ChemGenex Pharmaceuticals Limited (ASX:CXS) announced today that the U.S. Food & Drug Administration (FDA) has accepted the company's New Drug Application (NDA) for Omapro^TM (omacetaxine mepesuccinate) for the treatment of patients with chronic myeloid leukemia (CML) who have failed treatment with imatinib and who have developed the Bcr-Abl T315I mutation. The NDA
has also been granted Priority Review. A Priority Review designation is given to drugs that offer major advances in treatment or provide a treatment where no adequate therapy exists, and generally denotes that the FDA review period is reduced to approximately six months. ChemGenex submitted the NDA on 8 September 2009.

"We are pleased that the FDA has accepted our NDA for Omapro and granted the filing Priority Review status which underscores the critical need for a treatment option for the CML T315I+ patient population," said Greg Collier PhD, ChemGenex's Chief Executive Officer and Managing Director.
"We look forward to working closely with the agency over the next several months as they review our filing. If approved, we plan to launch Omapro in the U.S. as the first therapy specifically indicated for CML T315I patients."

Omapro has received Orphan Drug designation in the U.S. and in the European Union, and has received Fast Track status from the FDA. Omapro demonstrated clinical benefit in the pivotal Study 202 in CML patients who had failed imatinib and have the T315I mutation.

About Omapro^TM (omacetaxine mepesuccinate) Omacetaxine mepesuccinate is administered subcutaneously and acts differently from TKIs. It may
have a therapeutic advantage for patients who have failed TKIs. Omacetaxine is currently in global phase 2/3 clinical trials for CML and has been granted Orphan Drug designations by the U.S. Food and Drug Administration (FDA) and European Medicines Agency (EMEA) as well as Fast Track status by the FDA.

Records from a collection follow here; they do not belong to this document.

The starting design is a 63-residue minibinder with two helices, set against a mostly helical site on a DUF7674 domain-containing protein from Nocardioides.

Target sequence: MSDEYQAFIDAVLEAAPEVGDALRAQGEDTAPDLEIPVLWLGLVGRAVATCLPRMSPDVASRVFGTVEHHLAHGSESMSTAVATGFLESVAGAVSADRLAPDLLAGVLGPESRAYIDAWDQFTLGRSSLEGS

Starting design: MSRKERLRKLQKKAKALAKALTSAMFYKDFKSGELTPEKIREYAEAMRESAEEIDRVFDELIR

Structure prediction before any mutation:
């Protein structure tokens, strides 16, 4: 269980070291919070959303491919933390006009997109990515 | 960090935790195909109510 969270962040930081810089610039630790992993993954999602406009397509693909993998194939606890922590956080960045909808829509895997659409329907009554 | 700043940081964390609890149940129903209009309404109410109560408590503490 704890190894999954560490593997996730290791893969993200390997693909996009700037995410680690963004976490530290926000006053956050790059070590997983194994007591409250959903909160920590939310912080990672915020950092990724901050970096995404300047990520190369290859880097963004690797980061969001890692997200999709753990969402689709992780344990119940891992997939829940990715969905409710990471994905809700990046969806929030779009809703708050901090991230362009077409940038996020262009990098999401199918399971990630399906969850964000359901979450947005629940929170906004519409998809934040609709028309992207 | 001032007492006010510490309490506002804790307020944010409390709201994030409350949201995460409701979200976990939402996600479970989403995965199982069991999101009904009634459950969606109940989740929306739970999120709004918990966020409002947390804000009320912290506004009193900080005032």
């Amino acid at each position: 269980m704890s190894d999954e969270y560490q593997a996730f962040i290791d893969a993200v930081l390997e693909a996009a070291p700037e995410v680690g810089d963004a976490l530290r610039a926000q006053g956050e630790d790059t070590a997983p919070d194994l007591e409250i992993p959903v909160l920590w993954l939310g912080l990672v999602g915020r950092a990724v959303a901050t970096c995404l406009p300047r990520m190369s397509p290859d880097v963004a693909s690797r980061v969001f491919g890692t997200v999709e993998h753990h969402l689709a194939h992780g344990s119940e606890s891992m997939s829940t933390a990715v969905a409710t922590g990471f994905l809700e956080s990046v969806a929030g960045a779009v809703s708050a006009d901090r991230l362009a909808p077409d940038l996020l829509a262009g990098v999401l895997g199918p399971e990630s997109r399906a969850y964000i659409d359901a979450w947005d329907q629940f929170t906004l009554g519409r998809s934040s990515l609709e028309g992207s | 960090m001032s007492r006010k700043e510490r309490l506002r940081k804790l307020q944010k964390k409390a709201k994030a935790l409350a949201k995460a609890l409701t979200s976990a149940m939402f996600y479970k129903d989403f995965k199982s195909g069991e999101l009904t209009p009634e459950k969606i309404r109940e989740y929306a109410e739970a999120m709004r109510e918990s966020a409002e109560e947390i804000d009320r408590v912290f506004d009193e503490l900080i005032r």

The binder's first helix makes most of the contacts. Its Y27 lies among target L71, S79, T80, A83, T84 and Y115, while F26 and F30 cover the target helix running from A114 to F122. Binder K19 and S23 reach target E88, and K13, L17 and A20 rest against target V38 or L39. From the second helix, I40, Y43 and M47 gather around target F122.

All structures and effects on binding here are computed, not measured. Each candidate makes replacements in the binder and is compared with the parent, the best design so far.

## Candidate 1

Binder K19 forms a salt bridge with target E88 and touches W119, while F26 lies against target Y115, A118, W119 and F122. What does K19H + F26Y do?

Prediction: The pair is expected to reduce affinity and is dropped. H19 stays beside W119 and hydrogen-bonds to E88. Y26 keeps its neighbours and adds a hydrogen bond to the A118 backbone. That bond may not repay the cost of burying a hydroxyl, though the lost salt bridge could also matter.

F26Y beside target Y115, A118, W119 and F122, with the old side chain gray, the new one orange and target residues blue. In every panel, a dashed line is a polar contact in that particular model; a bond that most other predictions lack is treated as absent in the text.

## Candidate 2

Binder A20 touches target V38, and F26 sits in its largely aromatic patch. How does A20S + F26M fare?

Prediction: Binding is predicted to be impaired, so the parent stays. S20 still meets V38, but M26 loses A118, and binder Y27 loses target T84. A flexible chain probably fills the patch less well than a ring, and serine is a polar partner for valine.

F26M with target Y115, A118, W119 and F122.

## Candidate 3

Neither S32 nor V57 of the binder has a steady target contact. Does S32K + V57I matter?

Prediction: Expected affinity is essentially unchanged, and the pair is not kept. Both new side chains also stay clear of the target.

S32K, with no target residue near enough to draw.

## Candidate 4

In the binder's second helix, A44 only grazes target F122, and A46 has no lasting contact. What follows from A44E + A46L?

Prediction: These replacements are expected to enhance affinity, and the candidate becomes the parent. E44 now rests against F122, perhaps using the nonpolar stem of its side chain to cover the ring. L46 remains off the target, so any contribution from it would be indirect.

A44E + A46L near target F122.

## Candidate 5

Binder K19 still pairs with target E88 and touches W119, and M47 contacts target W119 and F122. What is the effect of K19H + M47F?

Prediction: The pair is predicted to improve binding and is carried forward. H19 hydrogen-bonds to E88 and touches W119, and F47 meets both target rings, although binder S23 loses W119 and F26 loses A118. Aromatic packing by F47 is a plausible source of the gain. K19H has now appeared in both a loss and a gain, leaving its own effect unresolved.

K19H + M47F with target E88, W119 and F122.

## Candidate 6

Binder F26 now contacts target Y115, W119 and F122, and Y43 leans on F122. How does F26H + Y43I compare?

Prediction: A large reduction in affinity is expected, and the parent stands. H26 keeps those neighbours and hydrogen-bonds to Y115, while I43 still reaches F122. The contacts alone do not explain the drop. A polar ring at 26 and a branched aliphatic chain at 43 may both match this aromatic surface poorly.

Omacetaxine is a first-in-class cetaxine with demonstrated clinical activity as a single agent in a range of hematological malignancies. Omacetaxine has a novel mechanism of action, specifically binding to the ribosomal A-site cleft and inhibiting protein translation of short-lived oncoproteins that are
upregulated in leukemic cells (particularly Cyclin-D1, Mcl-1 and c-Myc). In addition, pre-clinical research presented at the 14th Congress of the European Hematology Association (EHA) in Berlin, Germany this summer, demonstrated that omacetaxine kills human CML stem cells that are known to
be insensitive to TKIs.

About Chronic Myeloid Leukemia (CML) and the Bcr-Abl T315I Mutation
Chronic myeloid leukemia (CML) is a cancer of the bone marrow with a worldwide prevalence of approximately 200,000 patients. The bone marrow is responsible for the production of specialized cells that constitute blood; these cells include red blood cells (to carry oxygen around the body), thrombocytes (to help stop bleeding) and certain white cells (part of the body's defense system
against infection). In patients with CML the cell production system is diseased and defective. Cells multiply uncontrollably and do not fully develop (differentiate) into functional blood cells.  The majority of CML patients initially respond well to treatments with drugs called tyrosine kinase inhibitors (TKIs). However, a significant proportion of patients fail, or become intolerant to, one or more TKIs. In many of these situations the cause of failure can be traced to the emergence of Bcr-Abl mutations. A common mutation called T315I renders CML resistant to all currently approved TKIs, and has created a significant unmet medical need in the management of CML.